(Exercise prompt): Among the entries below, one stretch runs from the line that contains "This is the" through the line that contains "The largely helical". Repeat that stretch exactly, ends included, and only that.
Input data below:
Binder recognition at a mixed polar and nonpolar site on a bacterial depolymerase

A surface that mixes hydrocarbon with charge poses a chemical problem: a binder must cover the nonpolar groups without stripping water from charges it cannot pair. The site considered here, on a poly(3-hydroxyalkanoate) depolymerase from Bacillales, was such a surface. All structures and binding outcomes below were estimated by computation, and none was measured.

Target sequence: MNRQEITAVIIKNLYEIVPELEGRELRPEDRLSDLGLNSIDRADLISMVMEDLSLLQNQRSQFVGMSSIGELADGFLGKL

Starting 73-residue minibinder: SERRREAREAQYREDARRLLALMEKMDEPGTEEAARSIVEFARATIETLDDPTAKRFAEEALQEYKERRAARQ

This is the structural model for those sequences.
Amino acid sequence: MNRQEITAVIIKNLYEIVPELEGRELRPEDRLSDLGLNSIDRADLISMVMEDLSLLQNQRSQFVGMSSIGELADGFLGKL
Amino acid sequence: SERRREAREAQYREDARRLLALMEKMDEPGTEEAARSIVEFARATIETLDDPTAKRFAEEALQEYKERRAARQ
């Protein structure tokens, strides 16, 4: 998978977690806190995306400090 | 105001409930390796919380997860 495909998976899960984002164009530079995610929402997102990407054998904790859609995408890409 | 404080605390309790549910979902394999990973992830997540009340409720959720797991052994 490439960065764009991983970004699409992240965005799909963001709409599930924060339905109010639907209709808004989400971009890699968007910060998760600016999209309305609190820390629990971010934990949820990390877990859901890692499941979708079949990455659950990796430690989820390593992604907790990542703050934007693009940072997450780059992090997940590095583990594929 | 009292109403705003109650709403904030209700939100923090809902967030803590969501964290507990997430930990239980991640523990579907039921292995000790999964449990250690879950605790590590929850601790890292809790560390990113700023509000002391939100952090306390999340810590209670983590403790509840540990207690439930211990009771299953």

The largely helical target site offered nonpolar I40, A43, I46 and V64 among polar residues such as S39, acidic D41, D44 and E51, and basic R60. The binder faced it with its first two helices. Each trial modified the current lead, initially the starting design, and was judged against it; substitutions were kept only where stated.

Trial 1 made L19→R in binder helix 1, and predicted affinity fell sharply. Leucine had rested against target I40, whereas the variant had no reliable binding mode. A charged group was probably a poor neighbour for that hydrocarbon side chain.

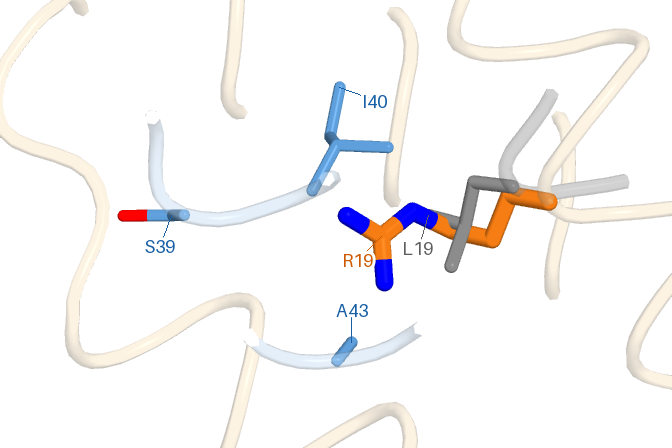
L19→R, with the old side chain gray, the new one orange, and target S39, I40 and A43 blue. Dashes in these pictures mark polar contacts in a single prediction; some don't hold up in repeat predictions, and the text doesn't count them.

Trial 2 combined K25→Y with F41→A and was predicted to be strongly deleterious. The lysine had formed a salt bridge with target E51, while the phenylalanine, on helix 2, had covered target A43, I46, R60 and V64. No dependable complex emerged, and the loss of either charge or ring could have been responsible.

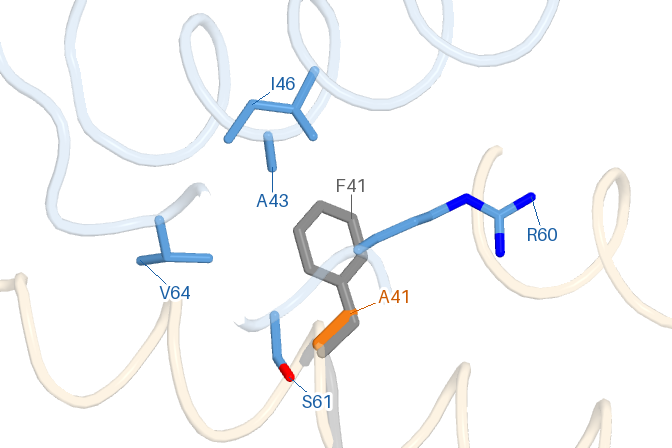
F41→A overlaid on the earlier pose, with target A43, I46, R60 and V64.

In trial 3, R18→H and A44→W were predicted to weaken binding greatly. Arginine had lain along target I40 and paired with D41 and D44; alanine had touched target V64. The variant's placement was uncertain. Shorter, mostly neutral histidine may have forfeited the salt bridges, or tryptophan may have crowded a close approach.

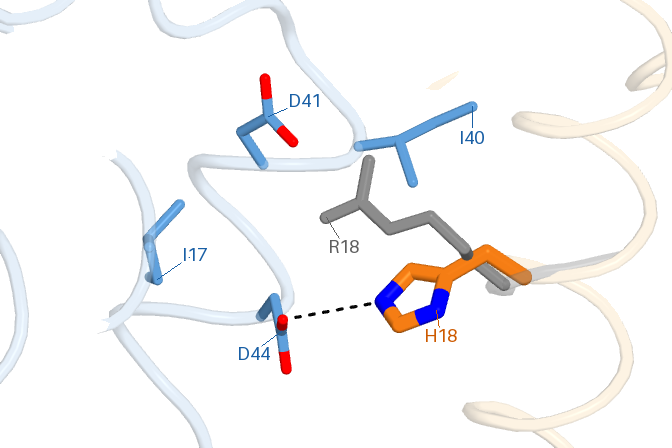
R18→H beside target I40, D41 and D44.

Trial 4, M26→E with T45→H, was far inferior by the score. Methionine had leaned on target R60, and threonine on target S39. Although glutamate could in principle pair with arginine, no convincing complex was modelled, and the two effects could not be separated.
End of Input data.
(Solution for this problem):
This is the structural model for those sequences.
Amino acid sequence: MNRQEITAVIIKNLYEIVPELEGRELRPEDRLSDLGLNSIDRADLISMVMEDLSLLQNQRSQFVGMSSIGELADGFLGKL
Amino acid sequence: SERRREAREAQYREDARRLLALMEKMDEPGTEEAARSIVEFARATIETLDDPTAKRFAEEALQEYKERRAARQ
């Protein structure tokens, strides 16, 4: 998978977690806190995306400090 | 105001409930390796919380997860 495909998976899960984002164009530079995610929402997102990407054998904790859609995408890409 | 404080605390309790549910979902394999990973992830997540009340409720959720797991052994 490439960065764009991983970004699409992240965005799909963001709409599930924060339905109010639907209709808004989400971009890699968007910060998760600016999209309305609190820390629990971010934990949820990390877990859901890692499941979708079949990455659950990796430690989820390593992604907790990542703050934007693009940072997450780059992090997940590095583990594929 | 009292109403705003109650709403904030209700939100923090809902967030803590969501964290507990997430930990239980991640523990579907039921292995000790999964449990250690879950605790590590929850601790890292809790560390990113700023509000002391939100952090306390999340810590209670983590403790509840540990207690439930211990009771299953």

The largely helical target site offered nonpolar I40, A43, I46 and V64 among polar residues such as S39, acidic D41, D44 and E51, and basic R60. The binder faced it with its first two helices. Each trial modified the current lead, initially the starting design, and was judged against it; substitutions were kept only where stated.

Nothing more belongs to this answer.